A primeira grande perda na história da humanidade de documentos históricos ocorreu na biblioteca de Alexandria que foi acometida pelo fogo e consumiu centenas de milhares de papiros. Grande parte da cultura e acontecimentos daquela época estavam guardadas e se perderam.
Assim também ocorrem quando existem bombas que devastam cidades em tempos de guerra, já que elas não escolhem lugar para cair, além das inundações, terremotos e outros efeitos climáticos que deixam rastro de destruição e perdas irreparáveis.

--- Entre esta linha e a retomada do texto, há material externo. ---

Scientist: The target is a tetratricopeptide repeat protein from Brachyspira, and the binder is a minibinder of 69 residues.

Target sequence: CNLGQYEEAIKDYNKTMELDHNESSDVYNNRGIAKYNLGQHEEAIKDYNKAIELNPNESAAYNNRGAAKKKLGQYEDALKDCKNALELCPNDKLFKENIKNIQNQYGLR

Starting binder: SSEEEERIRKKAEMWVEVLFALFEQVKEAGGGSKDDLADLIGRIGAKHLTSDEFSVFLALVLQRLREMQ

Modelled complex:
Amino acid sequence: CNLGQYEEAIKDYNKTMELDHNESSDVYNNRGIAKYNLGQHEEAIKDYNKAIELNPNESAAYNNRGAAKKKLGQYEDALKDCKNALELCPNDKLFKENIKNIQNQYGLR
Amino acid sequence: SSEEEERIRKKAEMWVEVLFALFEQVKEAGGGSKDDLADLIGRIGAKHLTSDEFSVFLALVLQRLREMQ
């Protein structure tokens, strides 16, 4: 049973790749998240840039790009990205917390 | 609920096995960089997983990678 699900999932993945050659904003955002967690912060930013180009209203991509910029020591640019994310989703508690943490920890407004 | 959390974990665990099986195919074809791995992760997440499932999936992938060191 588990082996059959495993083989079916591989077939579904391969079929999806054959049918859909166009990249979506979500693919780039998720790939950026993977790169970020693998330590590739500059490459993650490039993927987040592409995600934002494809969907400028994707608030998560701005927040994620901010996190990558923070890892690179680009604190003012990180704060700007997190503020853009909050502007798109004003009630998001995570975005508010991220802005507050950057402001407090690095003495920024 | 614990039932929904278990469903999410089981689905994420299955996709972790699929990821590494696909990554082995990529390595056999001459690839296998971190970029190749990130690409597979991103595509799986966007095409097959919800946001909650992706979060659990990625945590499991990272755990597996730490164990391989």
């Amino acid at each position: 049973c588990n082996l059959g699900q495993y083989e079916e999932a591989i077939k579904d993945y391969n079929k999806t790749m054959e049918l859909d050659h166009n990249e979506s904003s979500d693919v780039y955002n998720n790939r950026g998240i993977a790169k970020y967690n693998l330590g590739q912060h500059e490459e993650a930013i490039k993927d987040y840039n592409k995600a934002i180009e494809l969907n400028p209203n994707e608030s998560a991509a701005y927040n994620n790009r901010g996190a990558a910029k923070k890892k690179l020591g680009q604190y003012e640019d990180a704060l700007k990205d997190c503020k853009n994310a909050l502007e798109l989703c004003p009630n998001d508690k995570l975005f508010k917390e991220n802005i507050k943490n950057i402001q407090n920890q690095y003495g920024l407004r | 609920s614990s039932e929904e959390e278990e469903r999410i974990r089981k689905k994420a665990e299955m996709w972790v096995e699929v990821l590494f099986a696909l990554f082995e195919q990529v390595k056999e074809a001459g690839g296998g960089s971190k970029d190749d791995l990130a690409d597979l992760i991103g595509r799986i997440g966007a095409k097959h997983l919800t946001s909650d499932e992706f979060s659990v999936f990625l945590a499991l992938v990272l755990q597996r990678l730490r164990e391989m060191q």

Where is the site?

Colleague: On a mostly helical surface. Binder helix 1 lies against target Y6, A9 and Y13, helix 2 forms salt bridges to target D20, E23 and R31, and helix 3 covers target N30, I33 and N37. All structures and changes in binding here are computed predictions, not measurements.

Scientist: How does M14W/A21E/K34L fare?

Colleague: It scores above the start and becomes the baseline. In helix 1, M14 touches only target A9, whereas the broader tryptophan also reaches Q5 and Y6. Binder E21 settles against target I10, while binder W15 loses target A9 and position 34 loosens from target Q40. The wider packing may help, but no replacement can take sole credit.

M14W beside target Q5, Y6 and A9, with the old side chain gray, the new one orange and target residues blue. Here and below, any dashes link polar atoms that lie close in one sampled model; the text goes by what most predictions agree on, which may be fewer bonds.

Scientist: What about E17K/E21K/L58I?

Quando ocorrem se perde livros, publicações, obras de arte e outros artefatos que representam uma era, culturas e costumes de um povo. Como igrejas e templos milenares, a perda com prejuízo para a história são muito doloridos, pois não pode se recuperar o que já passou.
Erechim também viveu um cenário de guerra que se abateu após a chuva de granizo no último domingo, a cidade chora com as perdas que ocorreram. Entre um dos locais que sofreram grandes avarias está o prédio do Arquivo Histórico Municipal, da Secretaria De Cultura, Esporte e Economia Criativa e a Biblioteca Pública Municipal que tiveram parte de seu telhado destruído com as pedras que caíram em Erechim. Afinal, todas as três estão no mesmo local.
Em uma passada no nosso Arquivo Histórico e na Biblioteca Pública Municipal, é visível constatar o que as pedras e a água deixaram de rastro, de estragos e de perdas irrecuperáveis, principalmente de arquivos de jornais que nem existem mais, que são passado, mas que fazem parte de nossa história.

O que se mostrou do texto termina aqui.